Dienstag, 29. Oktober 2024 | 01:28 Uhr

Von: mk

Bozen – Nach Angaben des ukrainischen Präsidenten Wolodymyr Selenskyj könnten von Russland bald 12.000 nordkoreanische Soldaten im Krieg gegen sein Land eingesetzt werden. Glaubt man Militärexperten, sind die Männer, die Machthaber Kim Jong-un nach Russland schickt, bereits jetzt so gut wie tot.

Die Ukraine hat sofort mit einem Willkommenspaket reagiert. So nahmen ukrainische Aufklärungsdrohnen Himars-Angriffe mit Streumunition auf exerzierende Soldaten auf.

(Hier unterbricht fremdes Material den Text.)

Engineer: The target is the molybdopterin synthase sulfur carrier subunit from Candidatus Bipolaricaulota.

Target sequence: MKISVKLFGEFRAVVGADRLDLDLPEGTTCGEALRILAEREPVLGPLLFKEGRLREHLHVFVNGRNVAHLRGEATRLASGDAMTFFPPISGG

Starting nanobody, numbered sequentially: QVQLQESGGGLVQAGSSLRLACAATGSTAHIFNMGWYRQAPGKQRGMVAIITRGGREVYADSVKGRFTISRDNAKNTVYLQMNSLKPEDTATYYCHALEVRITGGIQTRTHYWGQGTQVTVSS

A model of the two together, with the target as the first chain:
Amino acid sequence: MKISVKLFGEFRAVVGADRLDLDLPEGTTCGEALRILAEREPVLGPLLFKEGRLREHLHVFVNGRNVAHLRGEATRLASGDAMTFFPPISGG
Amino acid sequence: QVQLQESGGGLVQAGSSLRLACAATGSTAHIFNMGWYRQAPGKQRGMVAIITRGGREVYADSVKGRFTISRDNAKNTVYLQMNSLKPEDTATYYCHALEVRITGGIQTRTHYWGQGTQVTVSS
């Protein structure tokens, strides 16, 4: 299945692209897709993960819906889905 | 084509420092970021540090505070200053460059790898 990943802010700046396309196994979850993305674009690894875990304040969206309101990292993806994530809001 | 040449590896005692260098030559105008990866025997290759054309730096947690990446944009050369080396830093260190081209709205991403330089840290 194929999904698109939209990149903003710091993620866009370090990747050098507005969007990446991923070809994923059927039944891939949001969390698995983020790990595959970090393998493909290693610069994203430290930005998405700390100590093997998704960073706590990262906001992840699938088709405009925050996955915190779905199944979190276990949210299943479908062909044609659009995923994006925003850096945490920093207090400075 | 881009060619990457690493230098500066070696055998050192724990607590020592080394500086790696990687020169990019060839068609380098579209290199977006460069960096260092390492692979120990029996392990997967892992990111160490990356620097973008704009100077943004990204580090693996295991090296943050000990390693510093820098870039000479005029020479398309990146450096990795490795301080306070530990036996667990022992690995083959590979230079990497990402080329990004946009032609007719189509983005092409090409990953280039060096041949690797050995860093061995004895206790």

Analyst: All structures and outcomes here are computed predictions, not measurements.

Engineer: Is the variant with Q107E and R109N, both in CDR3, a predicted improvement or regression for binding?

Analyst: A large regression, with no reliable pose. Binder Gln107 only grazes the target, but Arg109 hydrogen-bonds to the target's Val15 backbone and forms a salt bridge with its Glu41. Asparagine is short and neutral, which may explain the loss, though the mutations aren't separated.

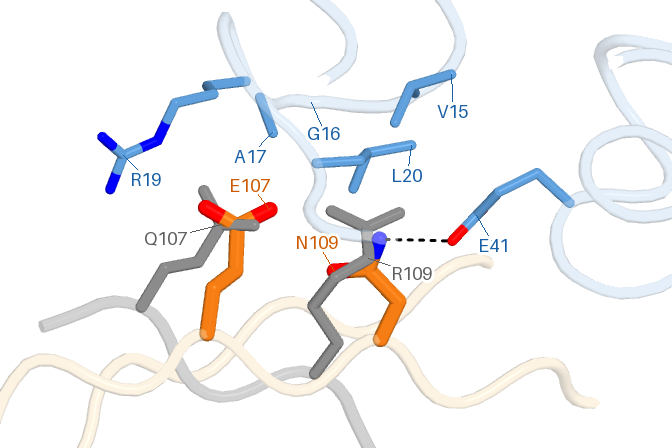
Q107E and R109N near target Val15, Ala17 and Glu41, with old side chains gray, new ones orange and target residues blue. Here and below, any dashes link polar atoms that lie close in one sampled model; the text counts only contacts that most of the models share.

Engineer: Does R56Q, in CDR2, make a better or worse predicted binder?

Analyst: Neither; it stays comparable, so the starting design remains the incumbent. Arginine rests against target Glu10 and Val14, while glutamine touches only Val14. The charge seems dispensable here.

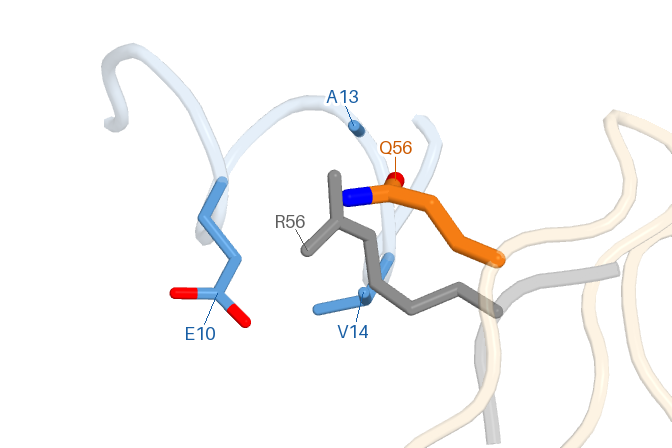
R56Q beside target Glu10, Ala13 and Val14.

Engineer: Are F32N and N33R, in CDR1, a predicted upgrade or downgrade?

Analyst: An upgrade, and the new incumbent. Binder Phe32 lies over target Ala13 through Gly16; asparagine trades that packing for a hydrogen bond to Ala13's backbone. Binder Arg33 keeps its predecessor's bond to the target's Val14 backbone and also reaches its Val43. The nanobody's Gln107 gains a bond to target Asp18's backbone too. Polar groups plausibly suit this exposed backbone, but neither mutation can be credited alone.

Rund 1.500 der nordkoreanischen Einsatzkräfte sollen laut Schätzungen des südkoreanischen Geheimdienstes Elitesoldaten sein, die darauf spezialisiert sind, durch Infiltrationstechniken hinter feindliche Linien zu gelangen und Chaos zu stiften.

Falls die Soldaten nicht von den Ukrainern oder desertierten Russen getötet werden, werden sie wahrscheinlich trotzdem niemals wieder in ihre Heimat zurückkehren. Nordkorea ist ein Sklavenstaat. Das Maß an Freiheit, das diese Soldaten außerhalb ihres feudalen Systems sogar Russland erleben, dürfte sämtliche ihrer Vorstellungen sprengen. Würden die Soldaten ihre Erfahrungen mit ihren Landsleuten teilen, könnte dies das nordkoreanische Regime überfordern und die innere Sicherheit untergraben. Kim Jong-un wird das wohl nicht zulassen – und es gilt als unwahrscheinlich, dass er weitere seiner Sklaven opfert.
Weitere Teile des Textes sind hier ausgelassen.